▶ _PROBLEM_
With pictures left out, please repeat word for word the lines from the one containing "Researcher: How about" through the end of the records.

(SOURCE DATA begins)

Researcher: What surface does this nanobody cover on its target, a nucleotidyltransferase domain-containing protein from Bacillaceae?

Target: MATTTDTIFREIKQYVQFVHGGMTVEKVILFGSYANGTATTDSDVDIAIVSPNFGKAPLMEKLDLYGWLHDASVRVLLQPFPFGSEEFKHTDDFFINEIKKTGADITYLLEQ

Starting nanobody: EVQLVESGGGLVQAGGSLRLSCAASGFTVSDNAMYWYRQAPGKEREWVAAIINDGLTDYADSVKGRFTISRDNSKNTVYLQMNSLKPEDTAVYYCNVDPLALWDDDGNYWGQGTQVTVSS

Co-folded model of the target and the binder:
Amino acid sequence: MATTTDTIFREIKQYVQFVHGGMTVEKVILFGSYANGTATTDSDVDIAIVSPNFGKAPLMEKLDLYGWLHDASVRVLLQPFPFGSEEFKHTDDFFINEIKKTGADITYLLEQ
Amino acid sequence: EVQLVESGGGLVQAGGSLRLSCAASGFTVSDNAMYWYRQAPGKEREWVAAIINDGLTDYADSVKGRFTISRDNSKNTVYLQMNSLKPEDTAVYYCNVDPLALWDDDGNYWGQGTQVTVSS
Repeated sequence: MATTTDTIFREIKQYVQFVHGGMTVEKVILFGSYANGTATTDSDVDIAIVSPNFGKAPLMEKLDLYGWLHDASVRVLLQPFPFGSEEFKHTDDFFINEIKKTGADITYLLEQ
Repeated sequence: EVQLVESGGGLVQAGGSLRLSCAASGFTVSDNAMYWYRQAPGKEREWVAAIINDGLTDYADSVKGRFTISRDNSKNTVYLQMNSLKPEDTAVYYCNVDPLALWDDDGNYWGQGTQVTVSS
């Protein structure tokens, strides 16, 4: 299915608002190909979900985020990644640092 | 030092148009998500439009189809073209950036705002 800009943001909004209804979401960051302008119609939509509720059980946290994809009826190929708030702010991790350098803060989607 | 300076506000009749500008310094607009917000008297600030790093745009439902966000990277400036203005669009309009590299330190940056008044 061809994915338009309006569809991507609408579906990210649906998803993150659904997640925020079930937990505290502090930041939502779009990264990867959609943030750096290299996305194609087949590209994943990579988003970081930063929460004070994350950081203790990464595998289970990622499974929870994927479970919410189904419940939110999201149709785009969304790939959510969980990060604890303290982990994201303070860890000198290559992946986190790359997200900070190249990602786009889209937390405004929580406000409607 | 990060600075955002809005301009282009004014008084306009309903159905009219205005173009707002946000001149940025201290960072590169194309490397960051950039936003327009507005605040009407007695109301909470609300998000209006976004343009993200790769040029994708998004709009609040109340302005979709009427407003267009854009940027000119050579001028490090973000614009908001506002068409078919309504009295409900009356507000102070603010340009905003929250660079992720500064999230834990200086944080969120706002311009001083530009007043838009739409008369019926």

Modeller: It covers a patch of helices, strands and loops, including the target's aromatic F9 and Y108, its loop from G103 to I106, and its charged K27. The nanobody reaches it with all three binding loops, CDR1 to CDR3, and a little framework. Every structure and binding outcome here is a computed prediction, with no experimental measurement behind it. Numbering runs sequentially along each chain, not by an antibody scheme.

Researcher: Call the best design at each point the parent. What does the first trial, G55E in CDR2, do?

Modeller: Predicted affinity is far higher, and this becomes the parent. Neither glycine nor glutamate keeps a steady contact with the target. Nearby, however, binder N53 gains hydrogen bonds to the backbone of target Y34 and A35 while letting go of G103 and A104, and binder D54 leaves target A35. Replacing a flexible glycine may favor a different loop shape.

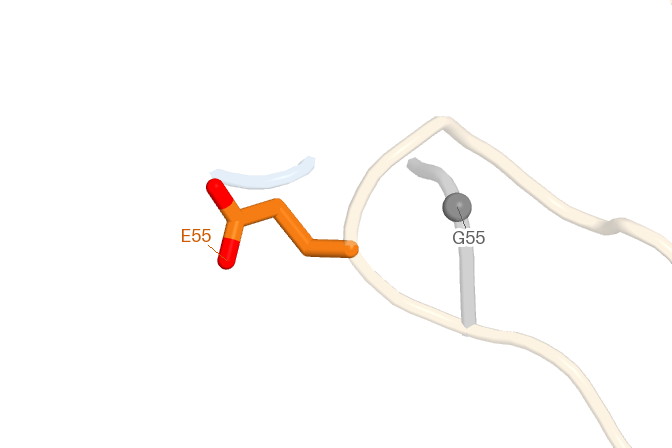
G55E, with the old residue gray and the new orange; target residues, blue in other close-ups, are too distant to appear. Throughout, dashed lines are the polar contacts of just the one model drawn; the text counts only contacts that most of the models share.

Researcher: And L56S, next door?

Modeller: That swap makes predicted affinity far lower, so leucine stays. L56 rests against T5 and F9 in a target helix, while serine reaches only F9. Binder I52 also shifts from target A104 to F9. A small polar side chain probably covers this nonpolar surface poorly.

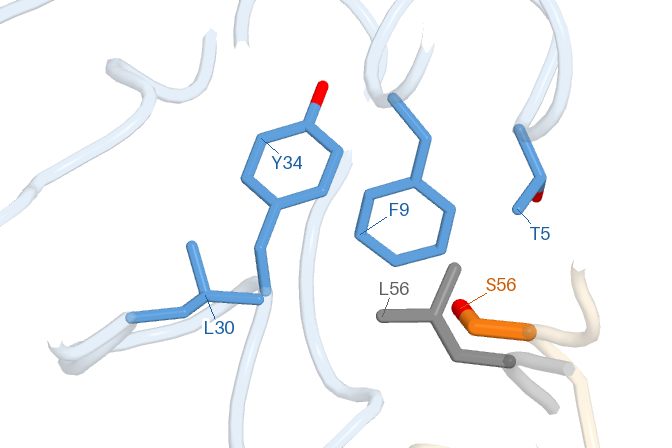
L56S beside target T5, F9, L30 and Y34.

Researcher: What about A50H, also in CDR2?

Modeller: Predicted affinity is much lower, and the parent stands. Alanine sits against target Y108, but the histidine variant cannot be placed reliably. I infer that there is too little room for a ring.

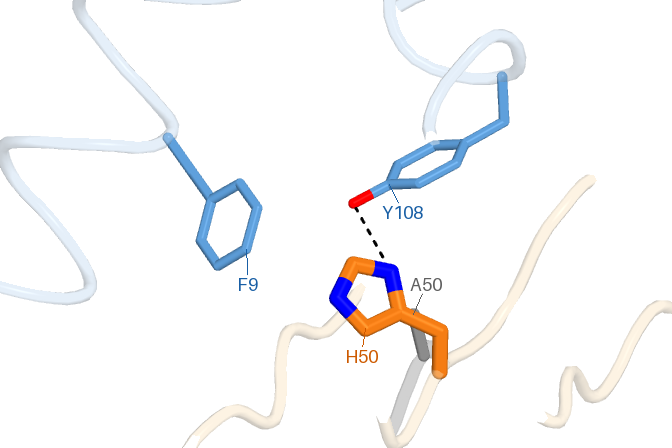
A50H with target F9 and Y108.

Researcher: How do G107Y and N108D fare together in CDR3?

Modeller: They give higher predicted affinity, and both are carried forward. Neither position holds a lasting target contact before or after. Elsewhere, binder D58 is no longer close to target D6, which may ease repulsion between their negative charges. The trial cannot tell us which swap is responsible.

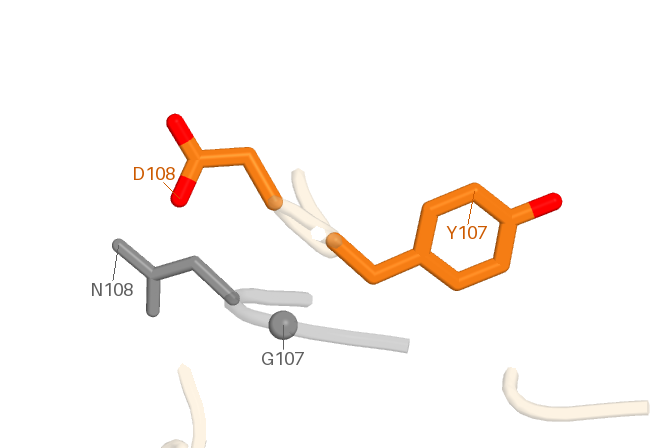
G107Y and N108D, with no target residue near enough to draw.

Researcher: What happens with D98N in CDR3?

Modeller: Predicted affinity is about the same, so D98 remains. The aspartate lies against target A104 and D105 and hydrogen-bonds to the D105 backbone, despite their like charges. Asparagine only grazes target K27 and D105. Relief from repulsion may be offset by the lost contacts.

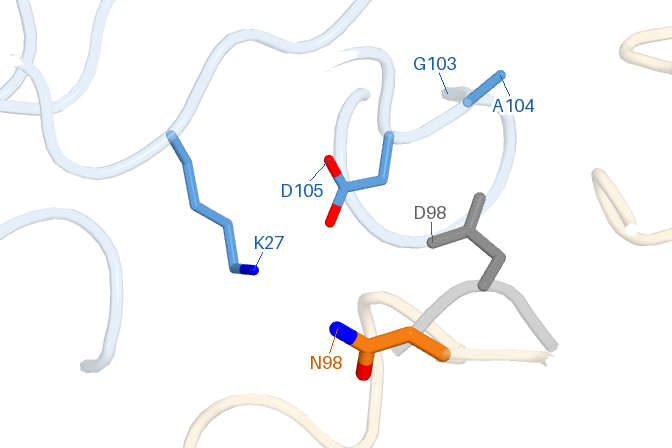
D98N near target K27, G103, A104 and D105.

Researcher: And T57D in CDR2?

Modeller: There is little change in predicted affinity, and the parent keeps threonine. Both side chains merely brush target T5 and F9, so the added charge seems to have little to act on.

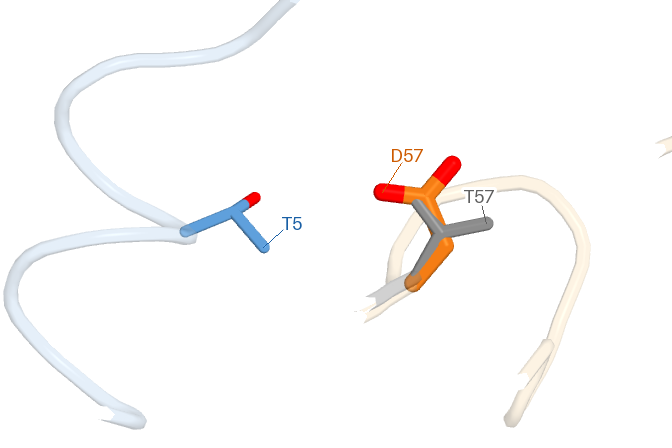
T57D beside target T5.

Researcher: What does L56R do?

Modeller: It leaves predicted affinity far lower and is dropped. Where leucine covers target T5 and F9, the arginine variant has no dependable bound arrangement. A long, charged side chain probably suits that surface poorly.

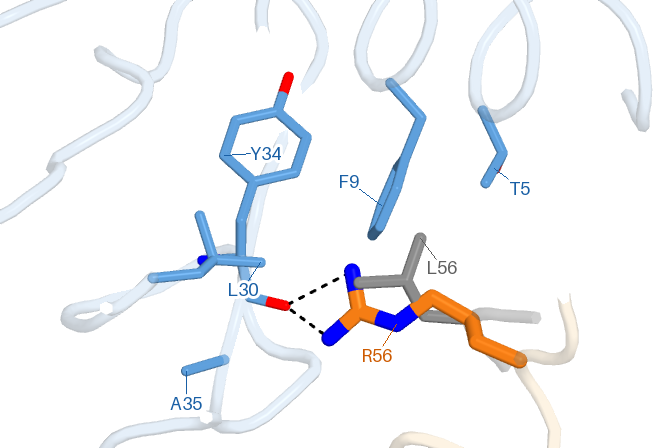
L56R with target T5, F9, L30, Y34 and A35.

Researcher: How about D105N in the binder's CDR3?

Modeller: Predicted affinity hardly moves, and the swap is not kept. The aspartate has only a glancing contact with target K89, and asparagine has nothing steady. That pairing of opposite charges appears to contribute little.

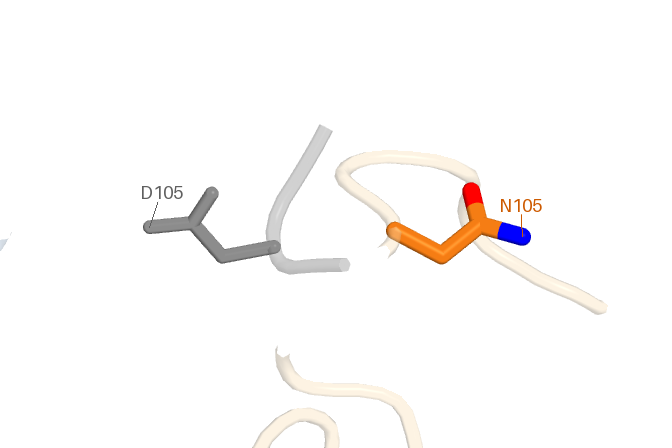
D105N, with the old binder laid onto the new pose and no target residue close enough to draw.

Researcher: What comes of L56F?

(SOURCE DATA ends)

▶ _ANSWER TO THIS TASK_
Researcher: How about D105N in the binder's CDR3?

Modeller: Predicted affinity hardly moves, and the swap is not kept. The aspartate has only a glancing contact with target K89, and asparagine has nothing steady. That pairing of opposite charges appears to contribute little.

D105N, with the old binder laid onto the new pose and no target residue close enough to draw.

Researcher: What comes of L56F?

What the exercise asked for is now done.